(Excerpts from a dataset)
______
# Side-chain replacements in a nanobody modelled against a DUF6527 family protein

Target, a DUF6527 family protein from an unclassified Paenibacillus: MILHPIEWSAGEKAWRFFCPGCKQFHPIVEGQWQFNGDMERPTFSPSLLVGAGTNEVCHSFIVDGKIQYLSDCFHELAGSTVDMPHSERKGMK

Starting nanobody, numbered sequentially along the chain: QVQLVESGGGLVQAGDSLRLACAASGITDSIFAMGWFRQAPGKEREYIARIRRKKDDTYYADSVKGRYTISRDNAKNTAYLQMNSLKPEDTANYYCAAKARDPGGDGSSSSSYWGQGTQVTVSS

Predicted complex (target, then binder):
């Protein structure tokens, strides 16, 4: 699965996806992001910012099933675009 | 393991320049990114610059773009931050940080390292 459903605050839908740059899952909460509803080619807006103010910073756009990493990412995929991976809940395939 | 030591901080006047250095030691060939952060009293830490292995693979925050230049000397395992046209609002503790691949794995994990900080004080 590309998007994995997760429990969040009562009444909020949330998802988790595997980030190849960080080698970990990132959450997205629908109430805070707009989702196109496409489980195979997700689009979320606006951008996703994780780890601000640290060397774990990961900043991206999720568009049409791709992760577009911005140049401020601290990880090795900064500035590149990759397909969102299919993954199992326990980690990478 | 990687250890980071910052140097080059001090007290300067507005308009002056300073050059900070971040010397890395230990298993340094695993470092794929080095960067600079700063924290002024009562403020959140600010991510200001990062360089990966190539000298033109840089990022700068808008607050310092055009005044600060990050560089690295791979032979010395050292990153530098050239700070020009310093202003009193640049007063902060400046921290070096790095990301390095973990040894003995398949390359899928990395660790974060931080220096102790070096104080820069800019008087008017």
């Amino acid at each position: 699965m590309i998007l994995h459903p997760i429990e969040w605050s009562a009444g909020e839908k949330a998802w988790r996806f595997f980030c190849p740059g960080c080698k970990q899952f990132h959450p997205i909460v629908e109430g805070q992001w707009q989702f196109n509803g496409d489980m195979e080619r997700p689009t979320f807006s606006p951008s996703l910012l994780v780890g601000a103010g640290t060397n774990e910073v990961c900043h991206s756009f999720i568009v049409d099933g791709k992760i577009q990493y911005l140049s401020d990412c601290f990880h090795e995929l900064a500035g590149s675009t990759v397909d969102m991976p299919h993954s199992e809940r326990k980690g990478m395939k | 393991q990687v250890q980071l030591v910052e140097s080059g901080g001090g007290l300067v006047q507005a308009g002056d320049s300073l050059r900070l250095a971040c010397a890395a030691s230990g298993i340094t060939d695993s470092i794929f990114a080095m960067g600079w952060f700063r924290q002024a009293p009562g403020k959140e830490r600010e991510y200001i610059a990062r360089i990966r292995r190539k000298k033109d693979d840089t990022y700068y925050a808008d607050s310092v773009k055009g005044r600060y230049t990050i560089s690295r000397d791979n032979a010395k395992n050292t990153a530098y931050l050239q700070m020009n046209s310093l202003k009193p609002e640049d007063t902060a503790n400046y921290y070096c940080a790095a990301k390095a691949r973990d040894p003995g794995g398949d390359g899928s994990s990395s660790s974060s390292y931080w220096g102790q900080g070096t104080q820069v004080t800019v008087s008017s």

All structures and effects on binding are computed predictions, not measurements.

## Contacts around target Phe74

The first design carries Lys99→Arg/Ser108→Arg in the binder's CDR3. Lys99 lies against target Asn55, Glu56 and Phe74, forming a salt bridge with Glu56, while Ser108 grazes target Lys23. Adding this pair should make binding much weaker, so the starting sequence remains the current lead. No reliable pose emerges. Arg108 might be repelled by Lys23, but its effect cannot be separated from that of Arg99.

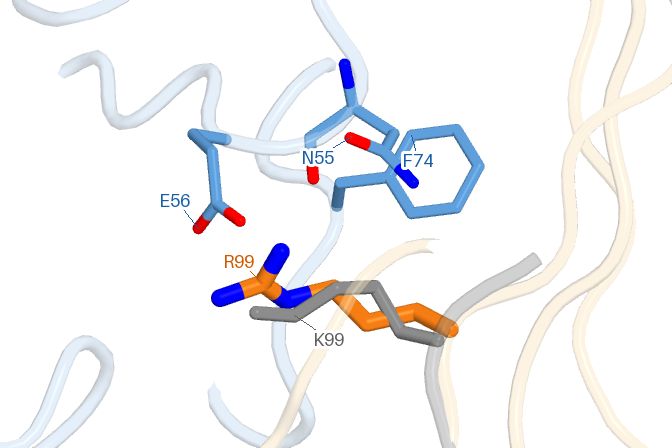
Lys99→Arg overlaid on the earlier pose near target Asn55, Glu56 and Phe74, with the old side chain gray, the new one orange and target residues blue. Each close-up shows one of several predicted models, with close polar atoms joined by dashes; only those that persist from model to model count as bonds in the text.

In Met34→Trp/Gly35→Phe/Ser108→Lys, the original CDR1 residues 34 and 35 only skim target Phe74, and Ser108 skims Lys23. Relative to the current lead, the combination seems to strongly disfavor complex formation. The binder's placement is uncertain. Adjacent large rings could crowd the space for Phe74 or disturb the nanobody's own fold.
______
From the first line of the records above to the line that contains "Starting nanobody, numbered", quote each line exactly.

# Side-chain replacements in a nanobody modelled against a DUF6527 family protein

Target, a DUF6527 family protein from an unclassified Paenibacillus: MILHPIEWSAGEKAWRFFCPGCKQFHPIVEGQWQFNGDMERPTFSPSLLVGAGTNEVCHSFIVDGKIQYLSDCFHELAGSTVDMPHSERKGMK

Starting nanobody, numbered sequentially along the chain: QVQLVESGGGLVQAGDSLRLACAASGITDSIFAMGWFRQAPGKEREYIARIRRKKDDTYYADSVKGRYTISRDNAKNTAYLQMNSLKPEDTANYYCAAKARDPGGDGSSSSSYWGQGTQVTVSS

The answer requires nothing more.